Work item:
Lines with the word "were": copy all of them from the entries below.

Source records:
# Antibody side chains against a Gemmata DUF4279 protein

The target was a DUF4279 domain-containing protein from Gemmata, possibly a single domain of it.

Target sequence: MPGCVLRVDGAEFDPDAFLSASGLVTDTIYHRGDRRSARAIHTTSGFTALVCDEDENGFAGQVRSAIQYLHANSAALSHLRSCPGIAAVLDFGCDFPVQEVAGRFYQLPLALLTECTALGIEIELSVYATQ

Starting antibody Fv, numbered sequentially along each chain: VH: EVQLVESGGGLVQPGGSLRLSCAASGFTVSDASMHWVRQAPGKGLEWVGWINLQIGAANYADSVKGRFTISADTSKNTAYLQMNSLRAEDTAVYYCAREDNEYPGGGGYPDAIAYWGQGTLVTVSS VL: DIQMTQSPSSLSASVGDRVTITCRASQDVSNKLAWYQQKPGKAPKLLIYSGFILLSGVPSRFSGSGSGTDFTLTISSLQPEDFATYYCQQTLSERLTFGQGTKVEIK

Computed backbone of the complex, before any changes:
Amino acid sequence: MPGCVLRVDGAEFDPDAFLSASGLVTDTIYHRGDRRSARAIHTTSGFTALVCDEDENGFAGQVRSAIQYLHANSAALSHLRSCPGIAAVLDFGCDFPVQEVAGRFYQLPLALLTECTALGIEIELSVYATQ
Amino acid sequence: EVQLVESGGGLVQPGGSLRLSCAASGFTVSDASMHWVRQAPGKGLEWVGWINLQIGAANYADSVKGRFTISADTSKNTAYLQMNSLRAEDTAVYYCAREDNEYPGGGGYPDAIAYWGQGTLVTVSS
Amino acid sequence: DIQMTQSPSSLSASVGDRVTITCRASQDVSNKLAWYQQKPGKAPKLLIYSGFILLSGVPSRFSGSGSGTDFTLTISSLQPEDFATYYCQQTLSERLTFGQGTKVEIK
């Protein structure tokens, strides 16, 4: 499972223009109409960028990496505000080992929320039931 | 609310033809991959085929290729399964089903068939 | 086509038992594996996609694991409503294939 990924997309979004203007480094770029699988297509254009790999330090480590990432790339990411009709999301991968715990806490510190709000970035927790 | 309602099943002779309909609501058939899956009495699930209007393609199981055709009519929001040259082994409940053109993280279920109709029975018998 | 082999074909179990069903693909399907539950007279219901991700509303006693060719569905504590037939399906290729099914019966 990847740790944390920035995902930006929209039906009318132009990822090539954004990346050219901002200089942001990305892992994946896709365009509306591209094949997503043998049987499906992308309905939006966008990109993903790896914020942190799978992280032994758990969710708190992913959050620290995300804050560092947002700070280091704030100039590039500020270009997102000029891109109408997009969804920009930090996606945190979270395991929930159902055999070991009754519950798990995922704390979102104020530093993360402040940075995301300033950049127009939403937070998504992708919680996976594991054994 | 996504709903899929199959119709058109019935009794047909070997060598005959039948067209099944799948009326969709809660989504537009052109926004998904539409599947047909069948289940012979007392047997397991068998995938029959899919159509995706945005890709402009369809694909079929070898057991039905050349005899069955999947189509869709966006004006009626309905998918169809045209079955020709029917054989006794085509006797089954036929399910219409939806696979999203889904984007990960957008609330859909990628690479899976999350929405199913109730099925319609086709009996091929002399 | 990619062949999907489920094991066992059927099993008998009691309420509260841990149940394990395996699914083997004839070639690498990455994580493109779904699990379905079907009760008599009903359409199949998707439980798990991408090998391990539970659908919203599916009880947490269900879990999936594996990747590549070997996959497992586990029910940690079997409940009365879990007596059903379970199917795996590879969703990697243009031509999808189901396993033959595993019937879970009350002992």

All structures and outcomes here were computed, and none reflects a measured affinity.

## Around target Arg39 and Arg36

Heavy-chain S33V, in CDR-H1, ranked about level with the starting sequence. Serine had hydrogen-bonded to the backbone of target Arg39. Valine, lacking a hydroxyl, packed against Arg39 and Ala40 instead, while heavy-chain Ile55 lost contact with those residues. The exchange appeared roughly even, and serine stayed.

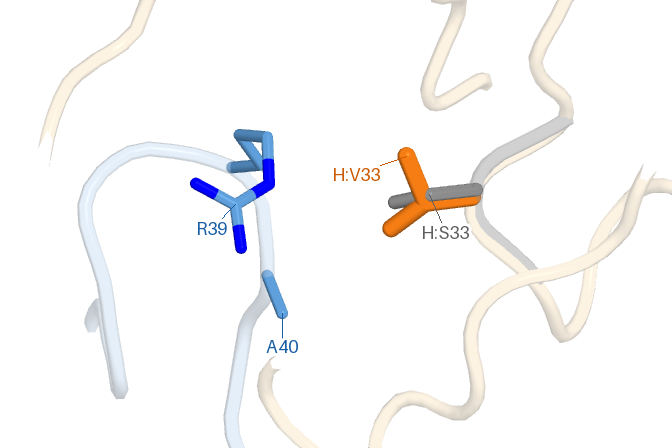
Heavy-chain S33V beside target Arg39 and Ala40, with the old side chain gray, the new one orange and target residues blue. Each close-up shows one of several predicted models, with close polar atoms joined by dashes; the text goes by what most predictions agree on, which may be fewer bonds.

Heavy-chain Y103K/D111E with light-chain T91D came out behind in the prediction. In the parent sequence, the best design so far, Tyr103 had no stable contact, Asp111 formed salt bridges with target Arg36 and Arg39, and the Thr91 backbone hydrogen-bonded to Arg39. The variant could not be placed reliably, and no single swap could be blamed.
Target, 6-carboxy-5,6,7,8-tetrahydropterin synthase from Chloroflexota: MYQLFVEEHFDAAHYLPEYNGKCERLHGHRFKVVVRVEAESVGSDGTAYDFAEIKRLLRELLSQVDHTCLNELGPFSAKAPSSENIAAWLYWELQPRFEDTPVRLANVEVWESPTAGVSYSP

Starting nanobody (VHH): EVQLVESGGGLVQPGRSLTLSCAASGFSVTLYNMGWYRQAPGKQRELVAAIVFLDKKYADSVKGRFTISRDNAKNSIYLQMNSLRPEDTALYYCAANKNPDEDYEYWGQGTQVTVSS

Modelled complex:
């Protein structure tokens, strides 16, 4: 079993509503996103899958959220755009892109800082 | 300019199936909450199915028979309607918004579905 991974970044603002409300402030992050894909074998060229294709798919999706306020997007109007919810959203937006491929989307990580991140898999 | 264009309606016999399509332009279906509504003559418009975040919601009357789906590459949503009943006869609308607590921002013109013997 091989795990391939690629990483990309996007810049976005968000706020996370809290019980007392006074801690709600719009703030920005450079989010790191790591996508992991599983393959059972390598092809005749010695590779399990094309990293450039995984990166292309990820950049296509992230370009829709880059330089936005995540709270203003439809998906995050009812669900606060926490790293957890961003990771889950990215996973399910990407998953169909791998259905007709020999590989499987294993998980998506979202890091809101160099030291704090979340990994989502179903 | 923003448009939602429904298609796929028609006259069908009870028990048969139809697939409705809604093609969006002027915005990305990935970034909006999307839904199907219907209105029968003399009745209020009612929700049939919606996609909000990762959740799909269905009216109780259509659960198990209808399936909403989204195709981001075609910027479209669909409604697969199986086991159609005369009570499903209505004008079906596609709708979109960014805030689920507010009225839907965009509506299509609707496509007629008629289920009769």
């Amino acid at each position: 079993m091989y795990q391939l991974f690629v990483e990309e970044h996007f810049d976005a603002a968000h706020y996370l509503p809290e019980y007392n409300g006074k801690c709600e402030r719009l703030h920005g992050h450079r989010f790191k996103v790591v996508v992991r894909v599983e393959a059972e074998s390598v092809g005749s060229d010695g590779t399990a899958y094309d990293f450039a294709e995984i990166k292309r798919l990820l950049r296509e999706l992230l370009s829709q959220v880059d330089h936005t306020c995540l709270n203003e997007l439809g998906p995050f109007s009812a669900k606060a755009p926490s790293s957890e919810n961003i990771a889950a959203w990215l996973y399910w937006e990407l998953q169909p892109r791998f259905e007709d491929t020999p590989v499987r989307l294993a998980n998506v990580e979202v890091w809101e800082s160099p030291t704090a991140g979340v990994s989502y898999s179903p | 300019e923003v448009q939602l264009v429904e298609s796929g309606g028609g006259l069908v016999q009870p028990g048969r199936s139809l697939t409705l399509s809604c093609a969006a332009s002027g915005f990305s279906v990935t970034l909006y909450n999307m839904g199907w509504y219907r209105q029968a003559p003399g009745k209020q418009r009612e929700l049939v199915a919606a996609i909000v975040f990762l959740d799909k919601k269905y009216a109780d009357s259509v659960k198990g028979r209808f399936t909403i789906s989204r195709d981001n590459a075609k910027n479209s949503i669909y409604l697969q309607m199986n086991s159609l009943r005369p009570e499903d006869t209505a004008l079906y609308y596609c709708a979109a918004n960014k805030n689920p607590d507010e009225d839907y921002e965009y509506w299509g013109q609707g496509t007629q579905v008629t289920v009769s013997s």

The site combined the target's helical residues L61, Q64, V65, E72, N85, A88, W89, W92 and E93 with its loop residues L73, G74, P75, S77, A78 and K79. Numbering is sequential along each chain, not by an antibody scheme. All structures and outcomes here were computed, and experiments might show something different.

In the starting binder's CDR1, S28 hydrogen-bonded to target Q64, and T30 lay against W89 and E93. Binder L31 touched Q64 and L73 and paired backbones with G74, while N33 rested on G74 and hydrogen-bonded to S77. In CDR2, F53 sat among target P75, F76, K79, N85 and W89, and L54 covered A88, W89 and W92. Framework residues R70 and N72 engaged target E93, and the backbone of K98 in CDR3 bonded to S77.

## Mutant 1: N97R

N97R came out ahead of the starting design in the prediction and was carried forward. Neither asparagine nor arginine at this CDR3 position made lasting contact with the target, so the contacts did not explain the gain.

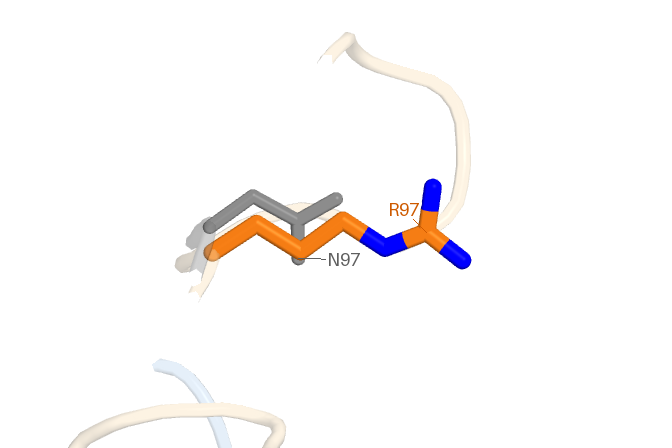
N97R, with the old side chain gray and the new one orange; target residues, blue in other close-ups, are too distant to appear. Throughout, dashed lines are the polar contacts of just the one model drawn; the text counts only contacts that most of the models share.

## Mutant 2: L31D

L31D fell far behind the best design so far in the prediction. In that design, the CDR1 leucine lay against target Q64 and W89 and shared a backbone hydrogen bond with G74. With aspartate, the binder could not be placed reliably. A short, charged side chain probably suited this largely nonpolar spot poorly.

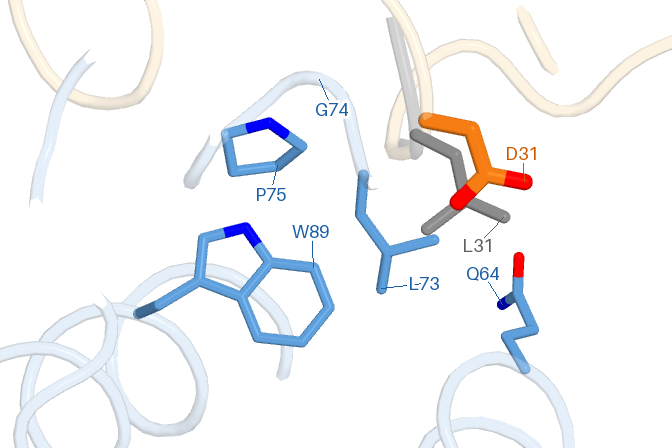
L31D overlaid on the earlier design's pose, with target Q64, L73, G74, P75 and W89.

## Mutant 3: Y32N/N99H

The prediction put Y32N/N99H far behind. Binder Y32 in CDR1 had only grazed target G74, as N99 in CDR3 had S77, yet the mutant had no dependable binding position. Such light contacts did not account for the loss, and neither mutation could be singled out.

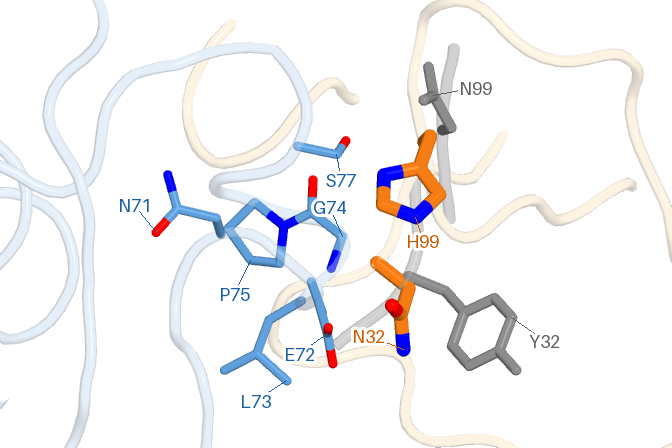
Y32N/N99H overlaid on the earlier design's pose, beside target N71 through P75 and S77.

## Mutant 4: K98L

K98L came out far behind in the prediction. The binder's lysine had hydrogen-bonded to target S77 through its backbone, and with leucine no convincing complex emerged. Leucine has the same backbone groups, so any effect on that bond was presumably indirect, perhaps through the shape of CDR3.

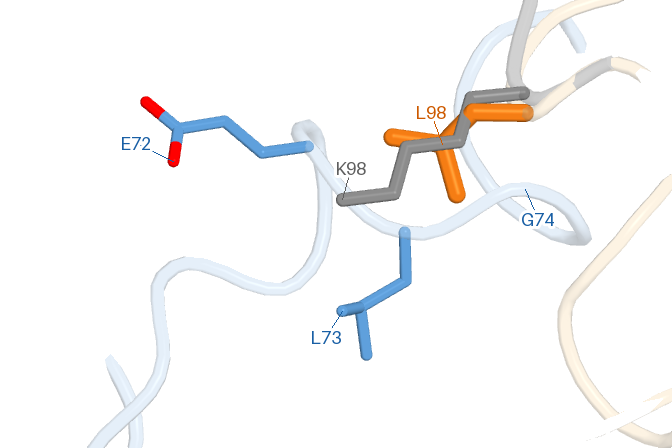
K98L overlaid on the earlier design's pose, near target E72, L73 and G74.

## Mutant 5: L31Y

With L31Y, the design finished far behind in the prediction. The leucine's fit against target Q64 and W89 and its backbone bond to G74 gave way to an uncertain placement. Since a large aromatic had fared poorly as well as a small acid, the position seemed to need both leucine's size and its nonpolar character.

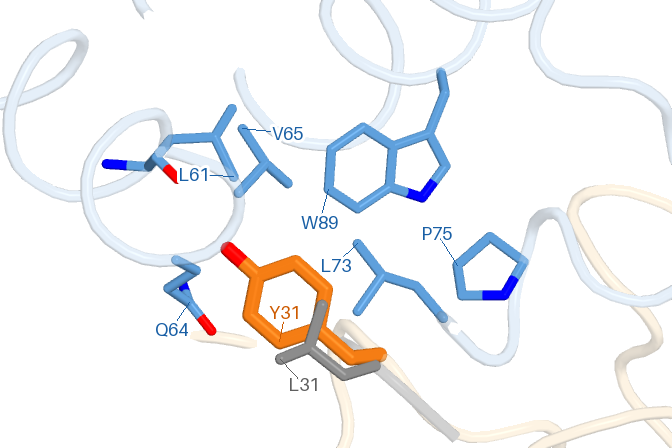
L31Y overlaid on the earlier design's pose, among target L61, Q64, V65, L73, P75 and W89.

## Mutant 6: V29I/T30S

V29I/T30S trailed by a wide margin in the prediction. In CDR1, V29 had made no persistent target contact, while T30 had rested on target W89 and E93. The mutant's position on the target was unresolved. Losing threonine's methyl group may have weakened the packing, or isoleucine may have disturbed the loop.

Exercise result:
All structures and outcomes here were computed, and none reflects a measured affinity.
The site combined the target's helical residues L61, Q64, V65, E72, N85, A88, W89, W92 and E93 with its loop residues L73, G74, P75, S77, A78 and K79. Numbering is sequential along each chain, not by an antibody scheme. All structures and outcomes here were computed, and experiments might show something different.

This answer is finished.